Advances in medical technology has allowed for and contributed to an increase in human life expectancy. Physician’s prognosis’ for a variety of diseases has shifted from a poor or fatal outcome to the possibility of complete or partial recovery. The ability to prolong and sustain life can be viewed as either a positive medical advancement or an open door to a multitude of ethical issues. Prolonging the life of a patient awaiting an organ transplant or a cure for a disease is ethically appropriate, if the patient’s quality of life during that time is good. However, keeping a patient alive, using a life sustaining treatment, that has a poor quality of life or resuscitating a terminally ill patient is unethical. Determining what is considered a poor quality of life, versus an acceptable quality of life, and the use of life-sustaining treatments, along with the enforcement of advanced directives have become a powerful and controversial topics in the medical field.

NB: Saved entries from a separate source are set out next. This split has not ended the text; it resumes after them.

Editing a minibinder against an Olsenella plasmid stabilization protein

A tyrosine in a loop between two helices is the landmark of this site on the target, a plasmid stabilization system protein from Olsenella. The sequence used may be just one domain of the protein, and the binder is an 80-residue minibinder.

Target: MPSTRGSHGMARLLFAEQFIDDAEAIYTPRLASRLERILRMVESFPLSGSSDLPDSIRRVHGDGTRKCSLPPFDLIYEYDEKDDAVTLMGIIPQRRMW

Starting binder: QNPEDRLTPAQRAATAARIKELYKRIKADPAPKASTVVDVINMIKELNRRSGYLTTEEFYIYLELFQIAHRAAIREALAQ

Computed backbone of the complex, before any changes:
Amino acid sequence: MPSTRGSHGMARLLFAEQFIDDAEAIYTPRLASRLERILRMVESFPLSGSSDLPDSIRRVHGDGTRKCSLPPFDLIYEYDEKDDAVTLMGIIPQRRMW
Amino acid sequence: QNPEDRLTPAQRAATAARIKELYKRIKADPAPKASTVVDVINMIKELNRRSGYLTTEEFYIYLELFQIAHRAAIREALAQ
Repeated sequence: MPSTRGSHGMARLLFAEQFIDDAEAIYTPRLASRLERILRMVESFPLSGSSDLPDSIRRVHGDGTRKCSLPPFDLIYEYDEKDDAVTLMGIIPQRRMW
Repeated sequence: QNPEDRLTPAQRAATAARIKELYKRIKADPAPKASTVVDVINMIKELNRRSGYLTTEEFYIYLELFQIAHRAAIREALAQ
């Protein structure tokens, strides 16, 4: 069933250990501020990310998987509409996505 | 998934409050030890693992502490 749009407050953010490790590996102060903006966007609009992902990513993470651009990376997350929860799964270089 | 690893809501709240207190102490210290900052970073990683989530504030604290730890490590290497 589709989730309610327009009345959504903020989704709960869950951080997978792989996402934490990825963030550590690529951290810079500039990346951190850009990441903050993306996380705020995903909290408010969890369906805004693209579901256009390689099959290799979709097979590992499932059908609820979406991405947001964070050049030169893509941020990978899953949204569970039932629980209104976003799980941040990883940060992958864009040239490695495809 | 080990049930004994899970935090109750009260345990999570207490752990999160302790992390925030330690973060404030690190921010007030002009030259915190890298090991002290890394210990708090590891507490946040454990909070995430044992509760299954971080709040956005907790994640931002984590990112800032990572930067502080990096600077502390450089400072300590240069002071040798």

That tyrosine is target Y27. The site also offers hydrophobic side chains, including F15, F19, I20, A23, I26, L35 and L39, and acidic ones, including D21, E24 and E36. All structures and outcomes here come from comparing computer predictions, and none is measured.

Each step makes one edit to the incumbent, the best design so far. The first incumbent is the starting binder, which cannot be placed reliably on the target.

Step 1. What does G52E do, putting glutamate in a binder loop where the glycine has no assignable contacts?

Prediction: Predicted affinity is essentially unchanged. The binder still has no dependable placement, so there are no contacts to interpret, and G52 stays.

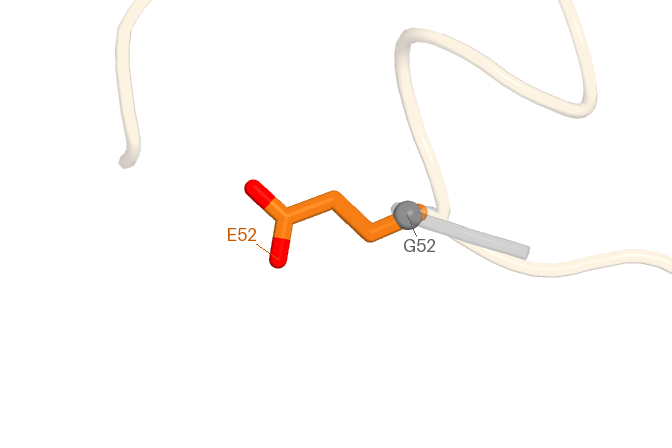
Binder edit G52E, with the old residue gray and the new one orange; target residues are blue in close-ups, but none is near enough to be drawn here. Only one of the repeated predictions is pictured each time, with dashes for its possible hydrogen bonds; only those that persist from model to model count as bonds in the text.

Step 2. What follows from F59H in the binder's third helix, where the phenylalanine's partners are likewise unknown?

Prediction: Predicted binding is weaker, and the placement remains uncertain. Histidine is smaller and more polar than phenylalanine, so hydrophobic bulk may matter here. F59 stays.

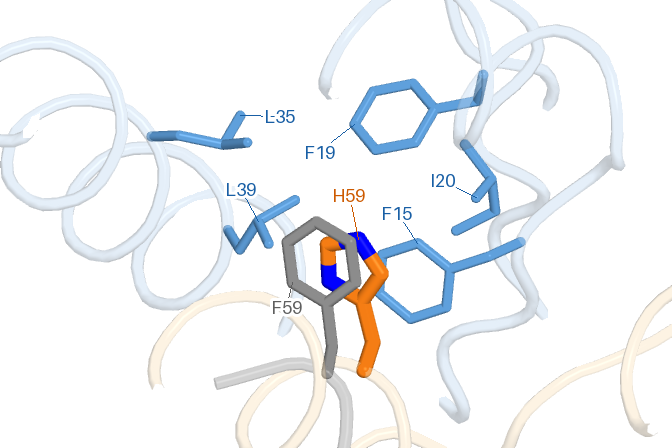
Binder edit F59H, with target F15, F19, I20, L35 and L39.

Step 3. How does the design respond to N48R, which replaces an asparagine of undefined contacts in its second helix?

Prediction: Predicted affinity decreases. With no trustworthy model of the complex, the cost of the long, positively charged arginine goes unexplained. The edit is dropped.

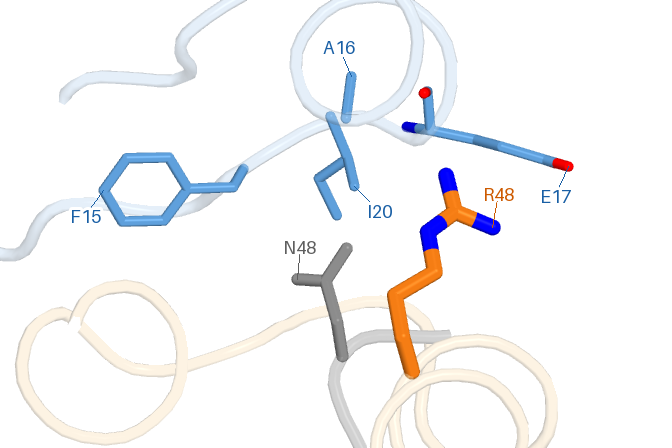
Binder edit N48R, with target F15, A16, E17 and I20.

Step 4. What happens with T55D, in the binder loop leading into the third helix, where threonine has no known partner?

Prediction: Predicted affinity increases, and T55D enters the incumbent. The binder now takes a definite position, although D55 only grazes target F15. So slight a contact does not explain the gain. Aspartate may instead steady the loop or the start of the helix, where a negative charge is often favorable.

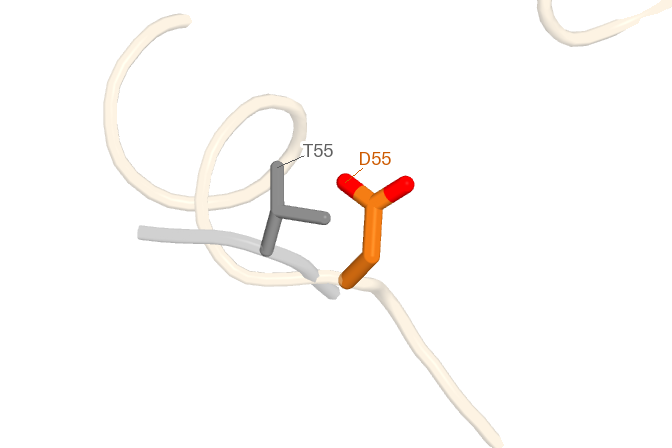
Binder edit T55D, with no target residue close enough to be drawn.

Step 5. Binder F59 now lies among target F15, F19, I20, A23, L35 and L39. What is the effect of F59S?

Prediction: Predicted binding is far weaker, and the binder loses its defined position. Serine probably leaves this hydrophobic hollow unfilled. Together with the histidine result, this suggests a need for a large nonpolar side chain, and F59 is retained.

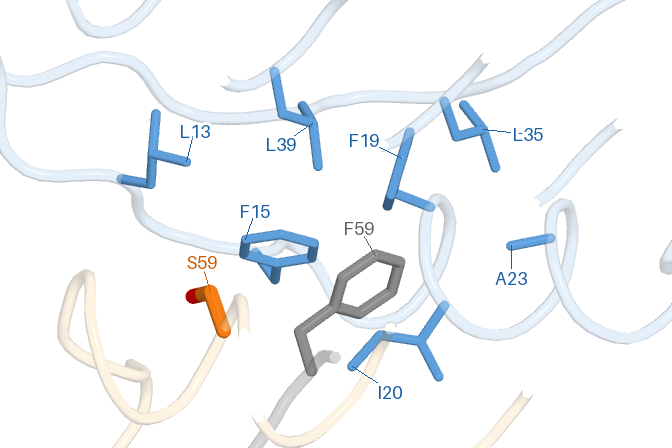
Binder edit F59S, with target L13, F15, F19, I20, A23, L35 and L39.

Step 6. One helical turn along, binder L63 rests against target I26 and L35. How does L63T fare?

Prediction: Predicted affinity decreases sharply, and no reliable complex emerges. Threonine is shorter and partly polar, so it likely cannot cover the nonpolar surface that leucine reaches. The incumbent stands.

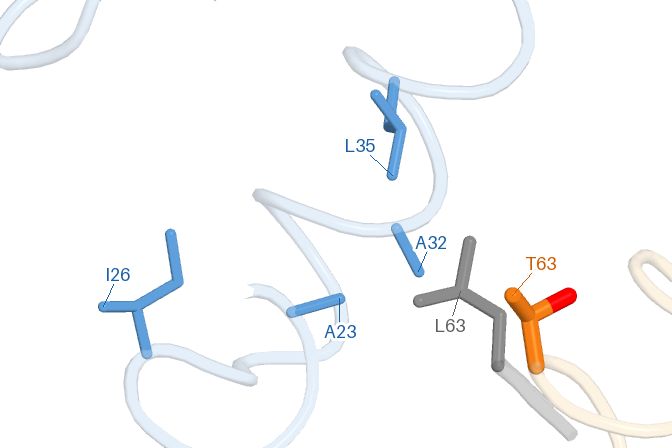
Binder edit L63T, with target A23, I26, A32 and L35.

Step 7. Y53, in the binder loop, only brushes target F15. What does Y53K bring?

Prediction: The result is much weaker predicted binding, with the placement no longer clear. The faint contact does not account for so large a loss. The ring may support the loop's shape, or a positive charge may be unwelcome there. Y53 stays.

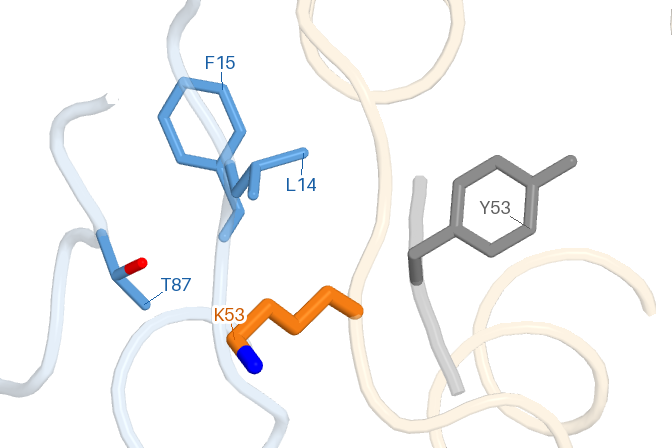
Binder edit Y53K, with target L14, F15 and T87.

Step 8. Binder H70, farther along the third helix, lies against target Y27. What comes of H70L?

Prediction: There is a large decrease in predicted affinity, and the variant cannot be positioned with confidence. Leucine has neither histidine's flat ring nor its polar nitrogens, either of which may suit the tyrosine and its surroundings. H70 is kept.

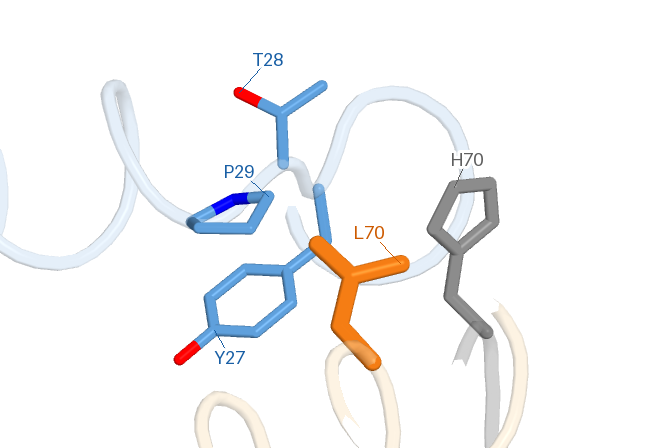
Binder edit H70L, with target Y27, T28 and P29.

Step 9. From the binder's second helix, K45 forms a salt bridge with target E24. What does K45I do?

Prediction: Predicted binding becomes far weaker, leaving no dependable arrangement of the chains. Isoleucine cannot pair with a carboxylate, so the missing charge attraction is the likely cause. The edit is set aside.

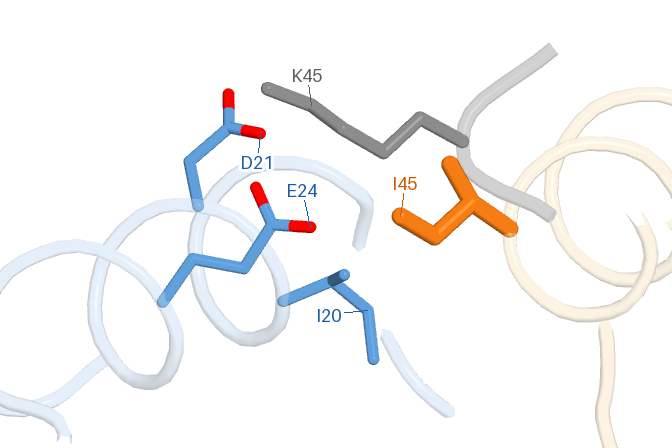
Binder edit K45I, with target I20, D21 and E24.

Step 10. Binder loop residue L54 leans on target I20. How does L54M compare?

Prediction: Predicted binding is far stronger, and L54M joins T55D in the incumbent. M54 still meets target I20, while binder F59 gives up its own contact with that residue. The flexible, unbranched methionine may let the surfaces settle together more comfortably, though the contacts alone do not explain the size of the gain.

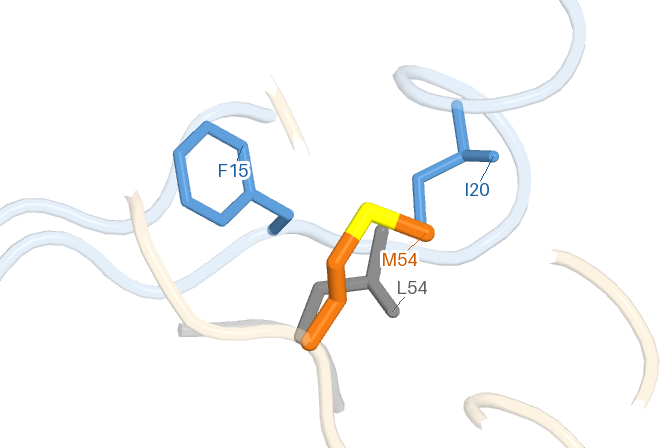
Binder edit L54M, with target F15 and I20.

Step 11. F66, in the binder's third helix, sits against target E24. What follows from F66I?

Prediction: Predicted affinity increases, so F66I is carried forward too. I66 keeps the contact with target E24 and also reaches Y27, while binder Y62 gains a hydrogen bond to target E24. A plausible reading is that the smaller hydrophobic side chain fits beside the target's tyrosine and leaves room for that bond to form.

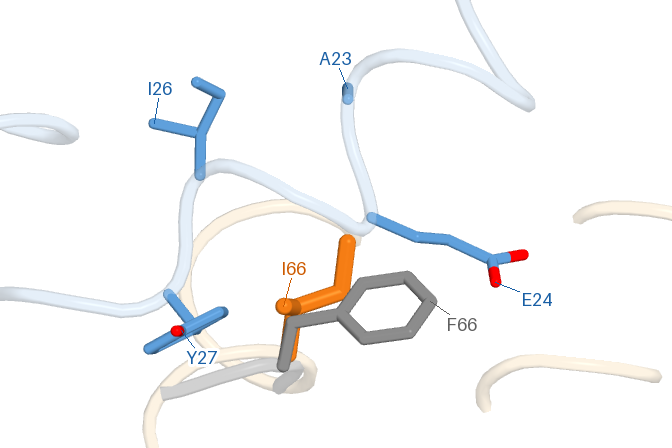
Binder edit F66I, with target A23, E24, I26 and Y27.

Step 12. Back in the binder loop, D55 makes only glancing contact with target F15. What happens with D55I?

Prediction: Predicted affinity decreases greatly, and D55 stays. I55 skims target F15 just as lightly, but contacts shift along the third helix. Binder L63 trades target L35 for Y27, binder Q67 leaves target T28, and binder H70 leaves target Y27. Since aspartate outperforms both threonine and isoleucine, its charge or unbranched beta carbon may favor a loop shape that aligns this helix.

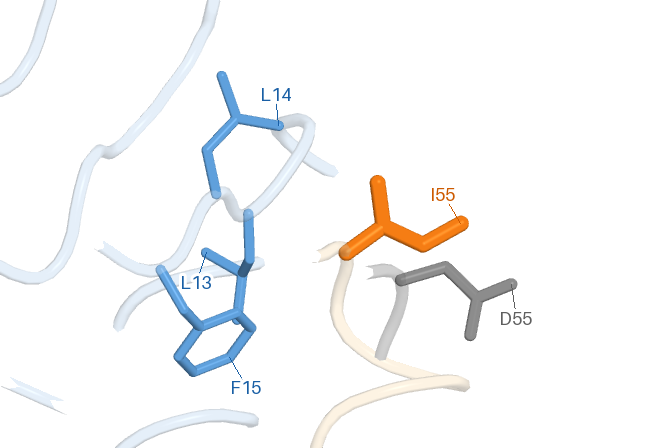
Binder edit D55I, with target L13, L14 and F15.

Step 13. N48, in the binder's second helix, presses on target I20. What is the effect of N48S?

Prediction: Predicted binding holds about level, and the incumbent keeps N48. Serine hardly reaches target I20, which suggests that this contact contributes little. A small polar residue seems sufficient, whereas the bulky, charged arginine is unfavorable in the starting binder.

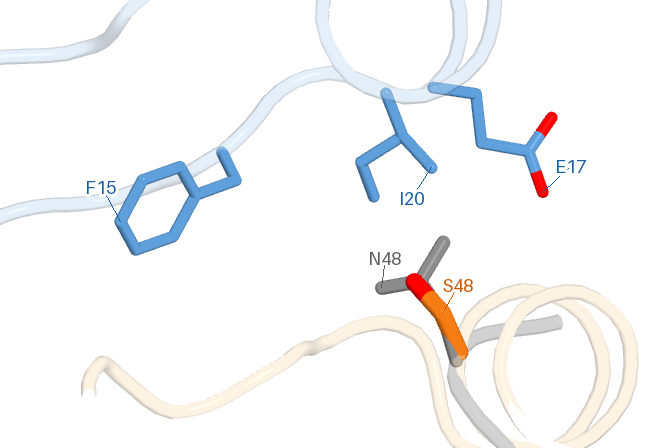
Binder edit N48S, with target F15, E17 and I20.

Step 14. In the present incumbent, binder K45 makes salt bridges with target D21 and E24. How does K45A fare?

These issues were exemplified in the Terri Schiavo case, in which a young woman diagnosed as being in a persistent vegetative state, was thrown into the middle of a lengthy legal battle between her parents, her husband and the medical team involved with her care. Terri was twenty-six years old when she collapsed in her Florida home in 1990. Her treating physicians believed a potassium deficiency caused a heart attack in which Terri suffered catastrophic brain damage, resulting in a persistent vegetative state (PVS). A percutaneous endoscopic gastrostomy (PEG) tube was placed to provide nutrition and hydration for Terri. PEG tube feeding, which is commonly used as a life-sustaining treatment, was Terri’s only means of survival. Since the day the PEG tube was placed, a long and protracted legal battle ensued, encompassing Terri’s life, removal of her feeding tube, and bitter family disputes concerning her quality of life. In essence, the case turned into a legal battle between Terri’s husband, the medical professionals involved in her care, and Terri’s parents. Throughout the drawn-out legal proceedings, that lasted more then a decade, Terri lay in numerous long-term care facilities, possibly in pain and discomfort, possibly pain-free and comfortable, yet with a very poor prognosis (Breier-Mackie 293).

Reference:

Breier-Mackie, Sarah J. PhD, RN, APRN. “PEGs and Ethics Revisited: A Timely Reflection in the Wake of the Terri Schiavo Case.” Gastroenterology Nursing. 28 (2005): 292-297.